Monday, Jul. 07, 1958
Maddiction
The reading primer ("Easy little steps for muddy little feet") is completely Mad: "My teacher is Miss Furd. I tell the school board Miss Furd is a Commie. Miss Furd is through in this town . . . This is Bobby Smith. He is our playmate. Bobby sells reefers to the other children in school."
Through such zany mockery of the solemn, the pretentious and the inane, the bimonthly Mad is compiling a growth chart that is no laughing matter. For its sixth-anniversary number out last week, Mad printed 1,300,000 copies, a 100% increase in a year. What is more, Mad is solidly in the black though it carries not a line of advertising, has spent only $350 on outright promotion. In fact, the essence of Mad's success is its nimble spoofing of promotions of all kinds. In its parodies of advertisements and travel stickers, vending machines and lovelorn columnists, Mad is a refreshingly impudent reaction against all the slick stock in trade of 20th century hucksterism, its hopped-up sensationalism, its visible and hidden persuaders.
For its anniversary issue, Mad conjures up magazines like Caveman's Weekly (sample article: "Is the Stone-Axe the Ultimate Weapon?") and the Pilgrim's Home Journal ("I Should've Kept My Big Mouth Shut," by John Alden), gives advice on how to play golf ("The grip should be about the same as one would use clutching a dead trout"), and quotes some woman-meets-native dialogue from the National Osographic: "Evelyn stepped forward and asked in Swahili, 'What I want to know, and I want you to give me a straight answer to, is--I mean--I want to know if you really got cannibals up this way. I mean I heard the rumble. I know the story.' "
"What--Me Worry?" Most fascinating aspect of Mad's success is that its spoofs appeal mainly to teenagers. They bombard Mad's tiny editorial offices just below Manhattan's Greenwich Village with some 400 fan letters a day, wear T shirts emblazoned with the .face of Mad's grinning imp Alfred E. ("What--me worry?") Neuman, and treasure old issues like collector's items. Maddiction also has become a cult in some adult circles. Comics Ernie Kevacs, Bob and Ray, Henry Morgan and Orson Bean contribute frequently and willingly for next to nothing.
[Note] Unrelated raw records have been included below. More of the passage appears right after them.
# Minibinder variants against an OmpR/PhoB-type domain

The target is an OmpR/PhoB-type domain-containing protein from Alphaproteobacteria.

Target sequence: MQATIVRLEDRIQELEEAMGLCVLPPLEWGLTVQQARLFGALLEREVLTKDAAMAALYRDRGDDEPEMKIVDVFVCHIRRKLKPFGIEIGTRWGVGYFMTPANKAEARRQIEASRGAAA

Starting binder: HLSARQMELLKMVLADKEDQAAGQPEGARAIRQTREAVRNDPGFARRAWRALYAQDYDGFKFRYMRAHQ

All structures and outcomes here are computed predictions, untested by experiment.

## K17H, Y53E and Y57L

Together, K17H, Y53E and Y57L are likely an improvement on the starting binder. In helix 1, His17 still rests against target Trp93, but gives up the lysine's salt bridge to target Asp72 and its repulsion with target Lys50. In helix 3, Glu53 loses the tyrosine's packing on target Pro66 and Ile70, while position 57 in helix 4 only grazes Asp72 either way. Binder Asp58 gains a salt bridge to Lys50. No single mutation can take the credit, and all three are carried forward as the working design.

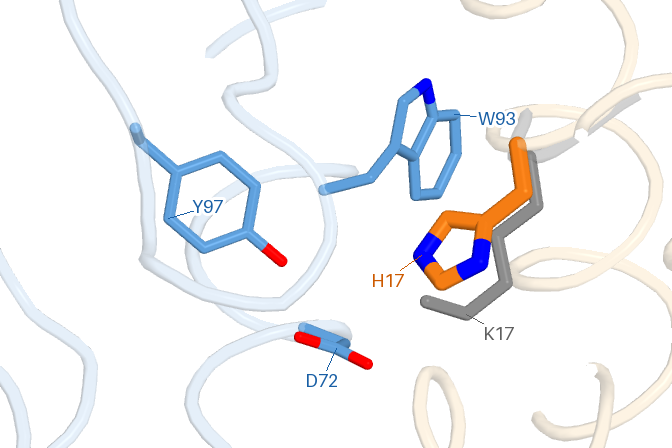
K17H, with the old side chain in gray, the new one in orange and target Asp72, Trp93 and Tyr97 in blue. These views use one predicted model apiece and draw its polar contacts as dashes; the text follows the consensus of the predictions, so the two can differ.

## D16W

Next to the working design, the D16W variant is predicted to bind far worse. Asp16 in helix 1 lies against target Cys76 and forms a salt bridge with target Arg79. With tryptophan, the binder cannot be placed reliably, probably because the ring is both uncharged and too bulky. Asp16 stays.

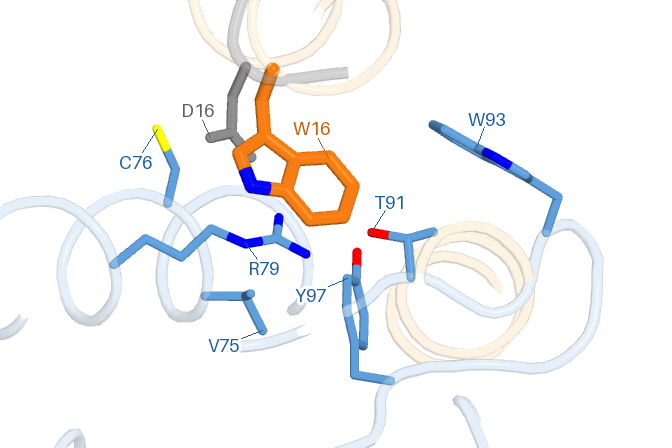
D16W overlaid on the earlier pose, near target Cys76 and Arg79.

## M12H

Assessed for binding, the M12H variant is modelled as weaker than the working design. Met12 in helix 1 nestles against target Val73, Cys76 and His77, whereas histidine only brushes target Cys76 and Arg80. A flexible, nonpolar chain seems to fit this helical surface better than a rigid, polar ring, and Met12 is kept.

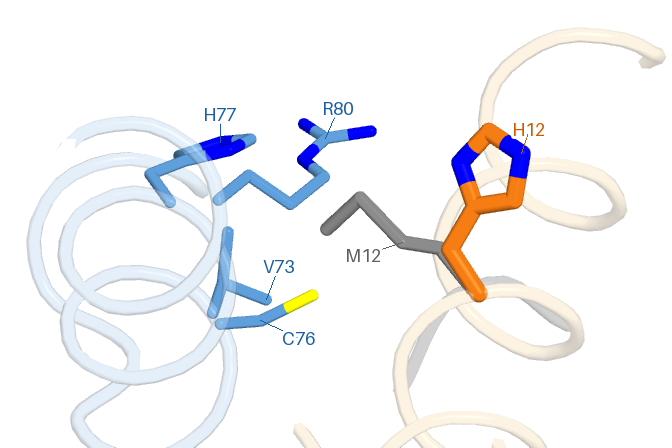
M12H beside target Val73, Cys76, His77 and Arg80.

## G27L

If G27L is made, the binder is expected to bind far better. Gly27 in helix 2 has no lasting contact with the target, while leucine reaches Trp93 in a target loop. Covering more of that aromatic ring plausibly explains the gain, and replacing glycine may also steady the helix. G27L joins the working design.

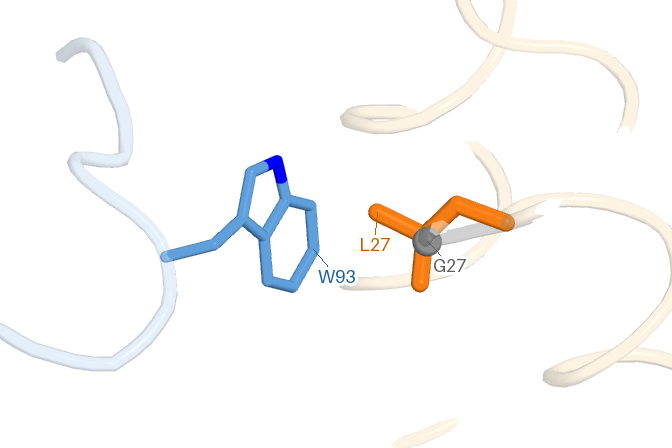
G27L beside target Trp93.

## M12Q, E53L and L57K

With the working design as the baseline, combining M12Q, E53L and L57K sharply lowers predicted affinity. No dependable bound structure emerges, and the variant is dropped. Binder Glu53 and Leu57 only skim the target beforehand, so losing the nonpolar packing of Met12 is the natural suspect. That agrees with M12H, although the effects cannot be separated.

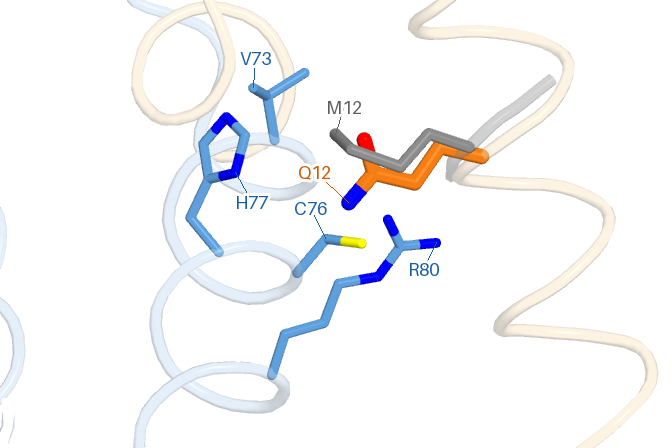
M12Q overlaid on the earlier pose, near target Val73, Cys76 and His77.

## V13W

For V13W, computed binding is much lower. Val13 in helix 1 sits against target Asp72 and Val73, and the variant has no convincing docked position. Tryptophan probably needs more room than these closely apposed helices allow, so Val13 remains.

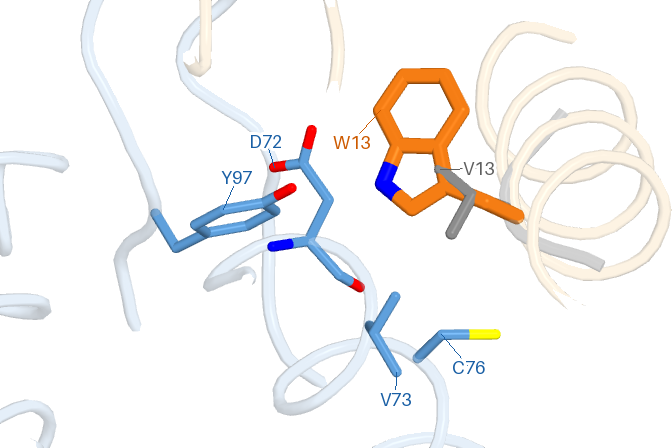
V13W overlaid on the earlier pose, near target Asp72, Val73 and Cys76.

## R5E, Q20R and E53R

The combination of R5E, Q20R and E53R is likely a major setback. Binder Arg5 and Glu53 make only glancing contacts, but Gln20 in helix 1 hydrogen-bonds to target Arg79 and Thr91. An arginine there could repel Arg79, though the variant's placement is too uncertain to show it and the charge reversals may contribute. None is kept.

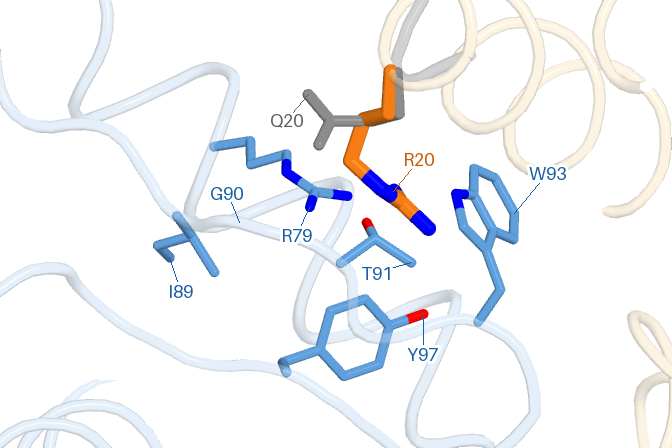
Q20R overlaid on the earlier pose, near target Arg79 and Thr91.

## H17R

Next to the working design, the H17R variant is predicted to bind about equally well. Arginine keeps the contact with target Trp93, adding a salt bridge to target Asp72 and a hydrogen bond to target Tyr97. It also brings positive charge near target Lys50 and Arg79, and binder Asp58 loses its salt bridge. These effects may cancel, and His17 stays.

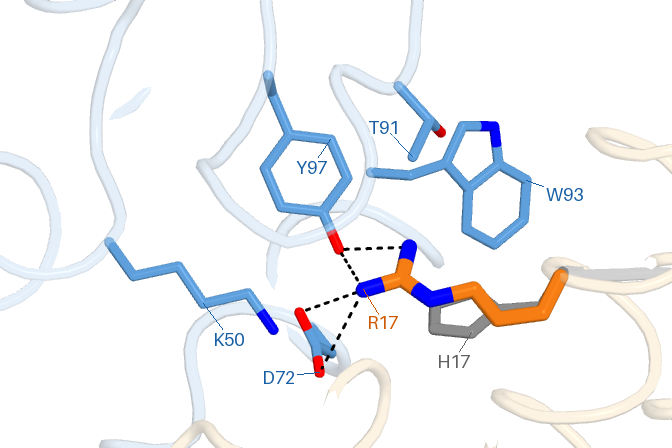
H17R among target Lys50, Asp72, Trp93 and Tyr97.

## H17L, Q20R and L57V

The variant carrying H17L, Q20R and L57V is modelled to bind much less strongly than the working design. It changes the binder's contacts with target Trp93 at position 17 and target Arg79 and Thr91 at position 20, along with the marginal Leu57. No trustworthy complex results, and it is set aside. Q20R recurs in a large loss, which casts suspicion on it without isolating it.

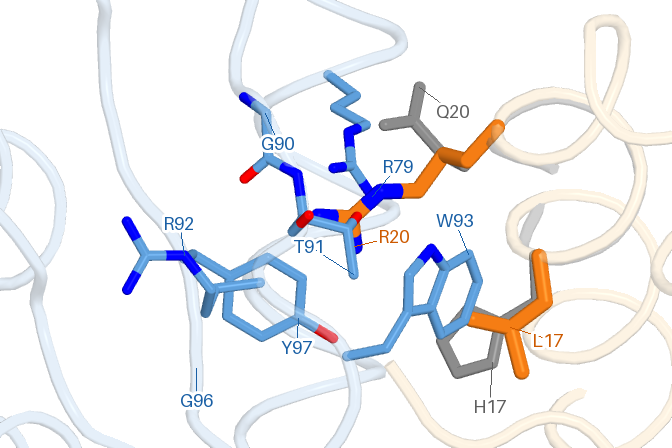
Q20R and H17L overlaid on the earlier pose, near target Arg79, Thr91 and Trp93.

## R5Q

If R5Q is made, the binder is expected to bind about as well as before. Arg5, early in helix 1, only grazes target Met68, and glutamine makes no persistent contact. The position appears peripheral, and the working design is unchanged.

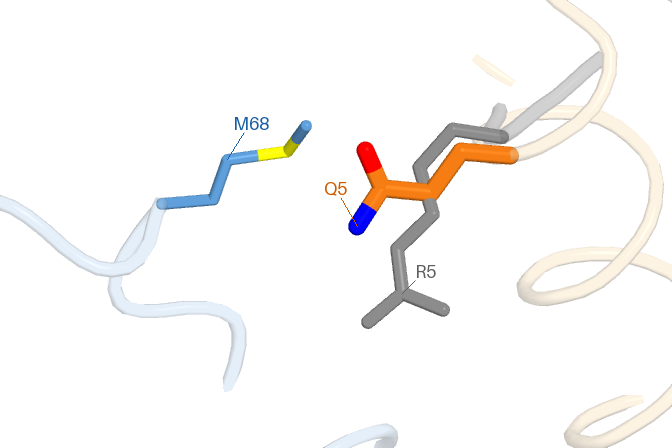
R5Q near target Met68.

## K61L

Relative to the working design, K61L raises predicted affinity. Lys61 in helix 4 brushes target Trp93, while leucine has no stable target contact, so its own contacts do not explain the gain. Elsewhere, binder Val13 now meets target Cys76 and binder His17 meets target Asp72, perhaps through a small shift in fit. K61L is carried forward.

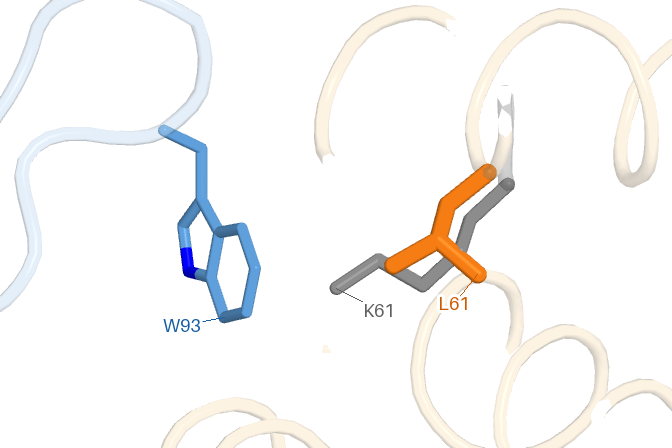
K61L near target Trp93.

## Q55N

Publisher William M. Gaines, a hearty, hefty man of 250 Ibs., launched Mad in 1952 as a sideline to the comic-book business he inherited from his father, M. (for Max) C. Gaines, who started the whole industry in the early 30s when he hit on the idea of selling reprinted newspaper comic sections for a dime. Using the standard comic formula--32 pages, newsprint, four colors, a 10-c- price tag--Mad was just holding its own when Gaines played a hunch in 1955, switched to semi-slick paper and higher quality black-and-white drawings, upped the price to 25-c- and promptly had a boffo success. The magazine now clears $43,000 an issue.
Mad's booming popularity astonishes Publisher Gaines. Says he: "All I can say to explain it is something glib like, 'Everyone is under a strain, and some sort of comic relief is a good thing." If we knew exactly what we were doing right, we'd do more of it."